Адмирал допил глинтвейн и долго, задумчиво прокручивал глобус, словно выбирал ту единственную точку мира, в которой его еще способны приютить. Пожелают приютить.
— Откуда же исходит опасность? — наконец поинтересовался он, все еще не отрывая взгляда от глобуса. — Кого конкретно мне следует остерегаться?
Адмирал прекрасно понимал, что ничего нового сообщить ему Брефт не сможет, все имена личных врагов ему известны.
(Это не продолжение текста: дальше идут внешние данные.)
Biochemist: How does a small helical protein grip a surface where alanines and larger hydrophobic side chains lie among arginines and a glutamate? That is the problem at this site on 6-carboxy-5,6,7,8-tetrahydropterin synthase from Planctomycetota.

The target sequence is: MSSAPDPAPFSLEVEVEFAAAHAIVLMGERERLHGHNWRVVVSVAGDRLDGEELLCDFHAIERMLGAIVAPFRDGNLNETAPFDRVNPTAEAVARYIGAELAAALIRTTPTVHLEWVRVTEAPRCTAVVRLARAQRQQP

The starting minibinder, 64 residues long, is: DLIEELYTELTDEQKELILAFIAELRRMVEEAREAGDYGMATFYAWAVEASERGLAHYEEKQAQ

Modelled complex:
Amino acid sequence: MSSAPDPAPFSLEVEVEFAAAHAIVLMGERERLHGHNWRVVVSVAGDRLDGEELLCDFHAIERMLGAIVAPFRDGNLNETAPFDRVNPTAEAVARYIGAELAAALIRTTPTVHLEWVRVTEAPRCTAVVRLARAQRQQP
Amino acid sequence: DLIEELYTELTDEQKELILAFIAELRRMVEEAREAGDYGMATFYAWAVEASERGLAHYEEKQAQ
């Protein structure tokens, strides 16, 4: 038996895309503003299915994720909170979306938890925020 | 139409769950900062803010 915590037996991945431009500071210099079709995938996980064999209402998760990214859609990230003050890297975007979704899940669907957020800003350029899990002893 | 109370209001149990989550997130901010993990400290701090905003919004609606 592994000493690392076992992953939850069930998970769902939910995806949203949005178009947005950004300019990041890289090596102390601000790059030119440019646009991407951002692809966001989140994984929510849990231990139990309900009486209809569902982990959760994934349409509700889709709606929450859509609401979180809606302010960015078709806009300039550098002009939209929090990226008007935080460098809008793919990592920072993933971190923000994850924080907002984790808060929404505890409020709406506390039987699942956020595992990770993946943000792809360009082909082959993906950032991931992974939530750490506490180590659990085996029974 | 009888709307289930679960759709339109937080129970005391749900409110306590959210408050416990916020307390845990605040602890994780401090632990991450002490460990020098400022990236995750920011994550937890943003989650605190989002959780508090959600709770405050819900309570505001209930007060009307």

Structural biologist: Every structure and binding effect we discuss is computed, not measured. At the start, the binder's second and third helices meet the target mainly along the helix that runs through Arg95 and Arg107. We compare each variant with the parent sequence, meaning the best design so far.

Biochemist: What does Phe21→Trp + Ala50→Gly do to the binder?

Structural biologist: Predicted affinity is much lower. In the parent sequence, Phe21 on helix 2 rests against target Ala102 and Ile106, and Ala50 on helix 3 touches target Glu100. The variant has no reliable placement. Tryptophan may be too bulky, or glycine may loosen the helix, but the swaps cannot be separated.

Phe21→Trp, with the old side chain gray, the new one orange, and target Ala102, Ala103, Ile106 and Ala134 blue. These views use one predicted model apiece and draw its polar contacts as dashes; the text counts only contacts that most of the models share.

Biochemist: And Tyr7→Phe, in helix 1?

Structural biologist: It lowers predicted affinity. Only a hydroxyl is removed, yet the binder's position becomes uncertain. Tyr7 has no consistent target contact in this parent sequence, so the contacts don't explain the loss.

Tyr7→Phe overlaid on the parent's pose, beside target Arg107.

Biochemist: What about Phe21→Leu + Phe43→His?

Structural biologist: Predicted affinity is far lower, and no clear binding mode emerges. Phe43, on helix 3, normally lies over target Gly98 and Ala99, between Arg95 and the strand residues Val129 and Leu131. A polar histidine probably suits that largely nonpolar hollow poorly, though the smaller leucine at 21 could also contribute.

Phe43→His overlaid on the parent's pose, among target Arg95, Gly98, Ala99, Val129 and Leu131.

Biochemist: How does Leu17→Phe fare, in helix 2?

Свой вопрос он задал исключительно из снисхождения к человеку, решившему испытать себя в роли спасителя адмирала Канариса. Желающих погубить его — множество, а вот объявлялся ли хоть кто-либо, кто стремился бы спасти его, вывести из-под удара или хотя бы в чем-то помочь?
— Теперь вам следует опасаться Гиммлера. Прежде всего, рейхсфюрера СС Гиммлера.
— С чего вдруг? — безучастно поинтересовался адмирал.
— А что, было время, когда вы ходили в его любимцах?
— Не припоминаю.
— Так вот, там, по ту сторону Ла-Манша, тоже почему-то ничего подобного не припоминают.
— Почему вдруг они так забеспокоились, Брефт?
— Пытаетесь понять, что конкретно мне известно?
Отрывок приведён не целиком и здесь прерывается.